METHODS::The respiratory tract is lined by a pseudo-stratified epithelium from the nose to terminal bronchioles. This first line of defense of the lung against external stress includes five main cell types: basal, suprabasal, club, goblet and multiciliated cells, as well as rare cells such as ionocytes, neuroendocrine and tuft/brush cells. At homeostasis, this epithelium self-renews at low rate but is able of fast regeneration upon damage. Airway epithelial cell lineages during regeneration have been investigated in the mouse by genetic labeling, mainly after injuring the epithelium with noxious agents. From these approaches, basal cells have been identified as progenitors of club, goblet and multiciliated cells, but also of ionocytes and neuroendocrine cells. Single-cell RNA sequencing, coupled to lineage inference algorithms, has independently allowed the establishment of comprehensive pictures of cell lineage relationships in both mouse and human. In line with genetic tracing experiments in mouse trachea, studies using single-cell RNA sequencing (RNAseq) have shown that basal cells first differentiate into club cells, which in turn mature into goblet cells or differentiate into multiciliated cells.
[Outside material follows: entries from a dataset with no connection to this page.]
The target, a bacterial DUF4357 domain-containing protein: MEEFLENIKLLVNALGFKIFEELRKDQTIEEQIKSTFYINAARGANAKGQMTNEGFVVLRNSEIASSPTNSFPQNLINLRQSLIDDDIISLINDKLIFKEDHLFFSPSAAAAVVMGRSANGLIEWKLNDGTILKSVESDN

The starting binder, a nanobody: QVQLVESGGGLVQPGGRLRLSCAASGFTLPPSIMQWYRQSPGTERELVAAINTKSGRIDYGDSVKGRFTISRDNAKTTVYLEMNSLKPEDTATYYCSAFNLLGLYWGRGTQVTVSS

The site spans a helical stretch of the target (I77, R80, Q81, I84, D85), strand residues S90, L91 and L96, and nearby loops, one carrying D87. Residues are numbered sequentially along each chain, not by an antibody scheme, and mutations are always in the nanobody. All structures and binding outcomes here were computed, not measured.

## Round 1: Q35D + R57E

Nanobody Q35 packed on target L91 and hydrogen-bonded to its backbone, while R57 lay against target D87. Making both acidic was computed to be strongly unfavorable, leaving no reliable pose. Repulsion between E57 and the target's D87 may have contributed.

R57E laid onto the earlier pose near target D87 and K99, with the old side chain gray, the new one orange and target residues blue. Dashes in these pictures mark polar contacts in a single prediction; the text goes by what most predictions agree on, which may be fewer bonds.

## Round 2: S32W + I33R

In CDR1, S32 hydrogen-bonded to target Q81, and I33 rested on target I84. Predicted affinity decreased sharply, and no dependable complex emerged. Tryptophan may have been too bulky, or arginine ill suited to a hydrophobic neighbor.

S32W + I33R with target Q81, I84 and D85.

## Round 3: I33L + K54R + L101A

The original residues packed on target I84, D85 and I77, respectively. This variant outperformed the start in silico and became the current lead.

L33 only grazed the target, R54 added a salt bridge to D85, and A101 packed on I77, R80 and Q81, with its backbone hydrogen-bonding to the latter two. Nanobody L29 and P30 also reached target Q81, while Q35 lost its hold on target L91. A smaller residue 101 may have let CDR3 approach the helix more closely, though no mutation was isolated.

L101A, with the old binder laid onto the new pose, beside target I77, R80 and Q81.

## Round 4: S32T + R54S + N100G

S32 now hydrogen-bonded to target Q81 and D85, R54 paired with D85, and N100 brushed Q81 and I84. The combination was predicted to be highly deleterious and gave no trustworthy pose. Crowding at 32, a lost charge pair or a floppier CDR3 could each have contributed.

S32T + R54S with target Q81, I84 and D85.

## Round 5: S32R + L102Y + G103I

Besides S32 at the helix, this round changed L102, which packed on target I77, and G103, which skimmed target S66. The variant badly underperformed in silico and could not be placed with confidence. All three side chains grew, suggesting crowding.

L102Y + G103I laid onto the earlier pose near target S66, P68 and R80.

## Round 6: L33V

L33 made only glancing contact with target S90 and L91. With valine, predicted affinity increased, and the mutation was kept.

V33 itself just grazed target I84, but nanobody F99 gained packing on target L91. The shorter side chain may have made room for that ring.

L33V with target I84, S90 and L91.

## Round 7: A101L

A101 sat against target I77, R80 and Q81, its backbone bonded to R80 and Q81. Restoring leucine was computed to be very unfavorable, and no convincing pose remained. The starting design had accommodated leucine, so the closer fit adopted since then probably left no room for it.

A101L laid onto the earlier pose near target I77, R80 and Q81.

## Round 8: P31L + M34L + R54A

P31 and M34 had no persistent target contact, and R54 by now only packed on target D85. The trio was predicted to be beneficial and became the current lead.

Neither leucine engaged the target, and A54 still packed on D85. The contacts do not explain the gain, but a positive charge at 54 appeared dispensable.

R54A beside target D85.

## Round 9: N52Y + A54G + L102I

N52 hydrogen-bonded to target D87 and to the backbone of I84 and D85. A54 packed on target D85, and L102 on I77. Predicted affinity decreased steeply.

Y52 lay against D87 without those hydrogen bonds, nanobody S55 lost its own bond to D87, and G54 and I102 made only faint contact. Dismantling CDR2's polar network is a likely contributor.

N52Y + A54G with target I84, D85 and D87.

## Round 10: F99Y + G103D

In the human airway epithelium, single-cell RNAseq has identified novel intermediate populations such as deuterosomal cells, 'hybrid' mucous-multiciliated cells and progenitors of rare cells. Novel differentiation dynamics, such as a transition from goblet to multiciliated cells have also been discovered. The future of cell lineage relationships in the respiratory tract now resides in the combination of genetic labeling approaches with single-cell RNAseq to establish, in a definitive manner, the hallmarks of cellular lineages in normal and pathological situations.